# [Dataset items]
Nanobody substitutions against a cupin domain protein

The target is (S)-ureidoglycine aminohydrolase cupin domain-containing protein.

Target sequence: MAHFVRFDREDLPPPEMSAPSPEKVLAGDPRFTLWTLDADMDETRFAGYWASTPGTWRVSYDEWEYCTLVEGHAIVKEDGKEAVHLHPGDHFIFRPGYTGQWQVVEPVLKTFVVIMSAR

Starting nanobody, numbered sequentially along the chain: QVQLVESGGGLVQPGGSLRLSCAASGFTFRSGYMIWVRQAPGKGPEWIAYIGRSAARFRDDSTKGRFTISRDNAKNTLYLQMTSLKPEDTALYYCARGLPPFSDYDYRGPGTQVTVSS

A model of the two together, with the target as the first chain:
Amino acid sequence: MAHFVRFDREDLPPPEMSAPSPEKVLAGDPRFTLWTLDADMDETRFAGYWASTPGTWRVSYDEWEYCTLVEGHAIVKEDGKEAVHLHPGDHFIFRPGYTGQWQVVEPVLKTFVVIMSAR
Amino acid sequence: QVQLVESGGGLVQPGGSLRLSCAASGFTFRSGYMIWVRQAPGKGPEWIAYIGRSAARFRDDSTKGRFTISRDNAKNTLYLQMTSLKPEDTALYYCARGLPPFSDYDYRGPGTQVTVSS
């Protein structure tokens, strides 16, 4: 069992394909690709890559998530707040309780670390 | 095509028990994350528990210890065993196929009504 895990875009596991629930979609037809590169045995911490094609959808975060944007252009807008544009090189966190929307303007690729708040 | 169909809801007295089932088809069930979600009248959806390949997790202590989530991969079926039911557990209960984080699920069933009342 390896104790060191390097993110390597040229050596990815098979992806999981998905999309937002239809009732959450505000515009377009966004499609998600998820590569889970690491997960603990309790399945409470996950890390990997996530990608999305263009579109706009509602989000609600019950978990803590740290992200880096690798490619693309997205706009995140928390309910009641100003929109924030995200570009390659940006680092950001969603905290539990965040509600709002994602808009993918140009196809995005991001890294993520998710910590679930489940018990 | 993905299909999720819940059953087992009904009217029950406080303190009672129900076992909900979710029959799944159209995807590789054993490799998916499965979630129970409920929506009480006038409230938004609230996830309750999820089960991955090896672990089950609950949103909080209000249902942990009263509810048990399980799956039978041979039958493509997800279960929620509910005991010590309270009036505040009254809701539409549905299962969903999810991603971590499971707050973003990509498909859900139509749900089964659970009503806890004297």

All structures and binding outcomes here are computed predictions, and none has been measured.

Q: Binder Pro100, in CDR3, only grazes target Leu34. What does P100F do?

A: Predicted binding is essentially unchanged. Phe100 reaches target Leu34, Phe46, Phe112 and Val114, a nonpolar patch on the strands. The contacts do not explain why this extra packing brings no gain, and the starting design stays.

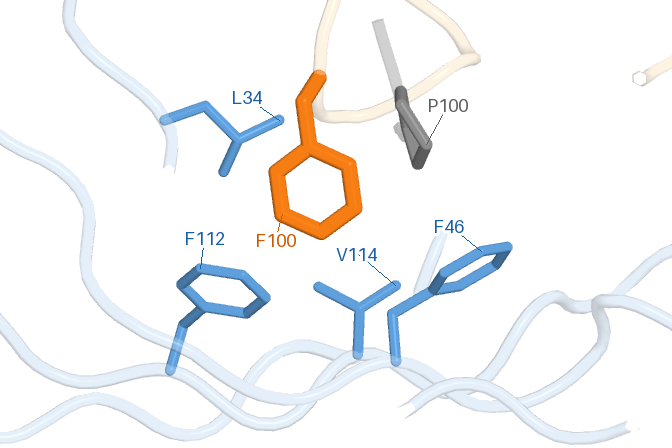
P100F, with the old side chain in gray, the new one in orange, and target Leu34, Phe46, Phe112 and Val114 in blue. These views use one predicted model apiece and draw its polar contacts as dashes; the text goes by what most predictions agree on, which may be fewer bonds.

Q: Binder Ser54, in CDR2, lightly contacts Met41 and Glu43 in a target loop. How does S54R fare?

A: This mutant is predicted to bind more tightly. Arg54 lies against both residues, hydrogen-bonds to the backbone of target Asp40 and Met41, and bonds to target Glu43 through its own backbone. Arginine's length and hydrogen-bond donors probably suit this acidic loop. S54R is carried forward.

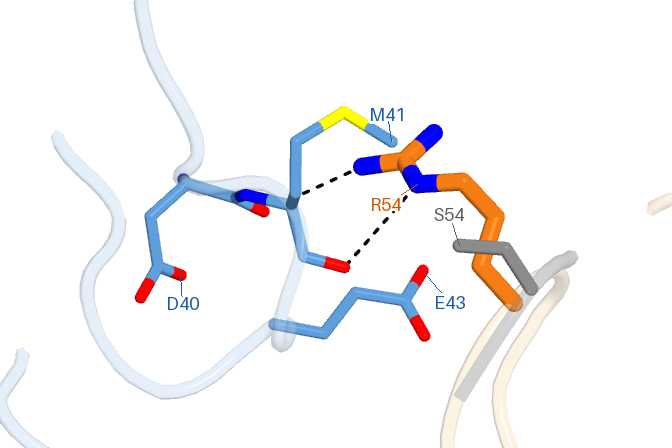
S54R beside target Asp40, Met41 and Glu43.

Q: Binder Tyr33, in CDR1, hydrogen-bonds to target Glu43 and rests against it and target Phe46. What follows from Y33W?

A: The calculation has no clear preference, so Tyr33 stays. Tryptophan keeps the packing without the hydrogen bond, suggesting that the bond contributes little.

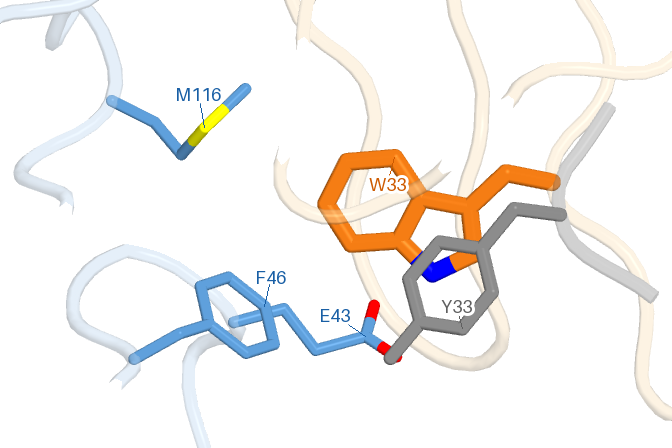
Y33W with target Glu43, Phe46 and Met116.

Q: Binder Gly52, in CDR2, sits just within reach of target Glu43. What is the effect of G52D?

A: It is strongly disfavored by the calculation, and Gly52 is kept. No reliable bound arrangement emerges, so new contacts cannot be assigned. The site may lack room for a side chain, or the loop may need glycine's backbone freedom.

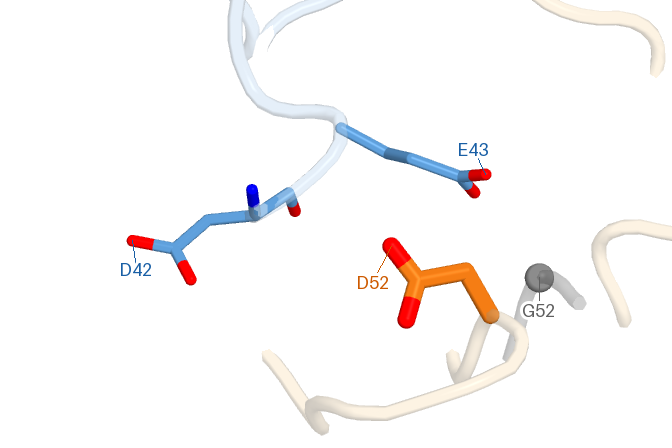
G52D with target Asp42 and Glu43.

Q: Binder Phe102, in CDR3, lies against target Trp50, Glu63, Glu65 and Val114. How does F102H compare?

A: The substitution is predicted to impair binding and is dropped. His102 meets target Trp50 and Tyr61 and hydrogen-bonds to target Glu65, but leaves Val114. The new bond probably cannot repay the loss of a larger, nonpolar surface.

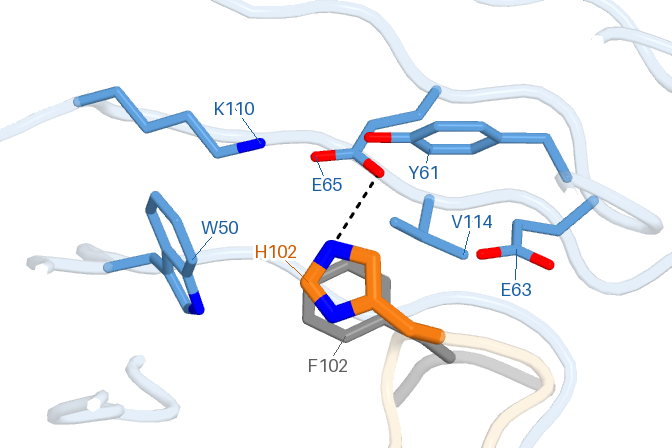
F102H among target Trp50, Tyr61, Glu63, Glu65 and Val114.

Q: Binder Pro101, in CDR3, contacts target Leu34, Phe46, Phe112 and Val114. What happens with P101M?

# [Your task]
Each entry, start to finish, goes into your copy exactly; the pictures stay out.

# [Response]
Nanobody substitutions against a cupin domain protein

The target is (S)-ureidoglycine aminohydrolase cupin domain-containing protein.

Target sequence: MAHFVRFDREDLPPPEMSAPSPEKVLAGDPRFTLWTLDADMDETRFAGYWASTPGTWRVSYDEWEYCTLVEGHAIVKEDGKEAVHLHPGDHFIFRPGYTGQWQVVEPVLKTFVVIMSAR

Starting nanobody, numbered sequentially along the chain: QVQLVESGGGLVQPGGSLRLSCAASGFTFRSGYMIWVRQAPGKGPEWIAYIGRSAARFRDDSTKGRFTISRDNAKNTLYLQMTSLKPEDTALYYCARGLPPFSDYDYRGPGTQVTVSS

A model of the two together, with the target as the first chain:
Amino acid sequence: MAHFVRFDREDLPPPEMSAPSPEKVLAGDPRFTLWTLDADMDETRFAGYWASTPGTWRVSYDEWEYCTLVEGHAIVKEDGKEAVHLHPGDHFIFRPGYTGQWQVVEPVLKTFVVIMSAR
Amino acid sequence: QVQLVESGGGLVQPGGSLRLSCAASGFTFRSGYMIWVRQAPGKGPEWIAYIGRSAARFRDDSTKGRFTISRDNAKNTLYLQMTSLKPEDTALYYCARGLPPFSDYDYRGPGTQVTVSS
């Protein structure tokens, strides 16, 4: 069992394909690709890559998530707040309780670390 | 095509028990994350528990210890065993196929009504 895990875009596991629930979609037809590169045995911490094609959808975060944007252009807008544009090189966190929307303007690729708040 | 169909809801007295089932088809069930979600009248959806390949997790202590989530991969079926039911557990209960984080699920069933009342 390896104790060191390097993110390597040229050596990815098979992806999981998905999309937002239809009732959450505000515009377009966004499609998600998820590569889970690491997960603990309790399945409470996950890390990997996530990608999305263009579109706009509602989000609600019950978990803590740290992200880096690798490619693309997205706009995140928390309910009641100003929109924030995200570009390659940006680092950001969603905290539990965040509600709002994602808009993918140009196809995005991001890294993520998710910590679930489940018990 | 993905299909999720819940059953087992009904009217029950406080303190009672129900076992909900979710029959799944159209995807590789054993490799998916499965979630129970409920929506009480006038409230938004609230996830309750999820089960991955090896672990089950609950949103909080209000249902942990009263509810048990399980799956039978041979039958493509997800279960929620509910005991010590309270009036505040009254809701539409549905299962969903999810991603971590499971707050973003990509498909859900139509749900089964659970009503806890004297």

All structures and binding outcomes here are computed predictions, and none has been measured.

Q: Binder Pro100, in CDR3, only grazes target Leu34. What does P100F do?

A: Predicted binding is essentially unchanged. Phe100 reaches target Leu34, Phe46, Phe112 and Val114, a nonpolar patch on the strands. The contacts do not explain why this extra packing brings no gain, and the starting design stays.

P100F, with the old side chain in gray, the new one in orange, and target Leu34, Phe46, Phe112 and Val114 in blue. These views use one predicted model apiece and draw its polar contacts as dashes; the text goes by what most predictions agree on, which may be fewer bonds.

Q: Binder Ser54, in CDR2, lightly contacts Met41 and Glu43 in a target loop. How does S54R fare?

A: This mutant is predicted to bind more tightly. Arg54 lies against both residues, hydrogen-bonds to the backbone of target Asp40 and Met41, and bonds to target Glu43 through its own backbone. Arginine's length and hydrogen-bond donors probably suit this acidic loop. S54R is carried forward.

S54R beside target Asp40, Met41 and Glu43.

Q: Binder Tyr33, in CDR1, hydrogen-bonds to target Glu43 and rests against it and target Phe46. What follows from Y33W?

A: The calculation has no clear preference, so Tyr33 stays. Tryptophan keeps the packing without the hydrogen bond, suggesting that the bond contributes little.

Y33W with target Glu43, Phe46 and Met116.

Q: Binder Gly52, in CDR2, sits just within reach of target Glu43. What is the effect of G52D?

A: It is strongly disfavored by the calculation, and Gly52 is kept. No reliable bound arrangement emerges, so new contacts cannot be assigned. The site may lack room for a side chain, or the loop may need glycine's backbone freedom.

G52D with target Asp42 and Glu43.

Q: Binder Phe102, in CDR3, lies against target Trp50, Glu63, Glu65 and Val114. How does F102H compare?

A: The substitution is predicted to impair binding and is dropped. His102 meets target Trp50 and Tyr61 and hydrogen-bonds to target Glu65, but leaves Val114. The new bond probably cannot repay the loss of a larger, nonpolar surface.

F102H among target Trp50, Tyr61, Glu63, Glu65 and Val114.

Q: Binder Pro101, in CDR3, contacts target Leu34, Phe46, Phe112 and Val114. What happens with P101M?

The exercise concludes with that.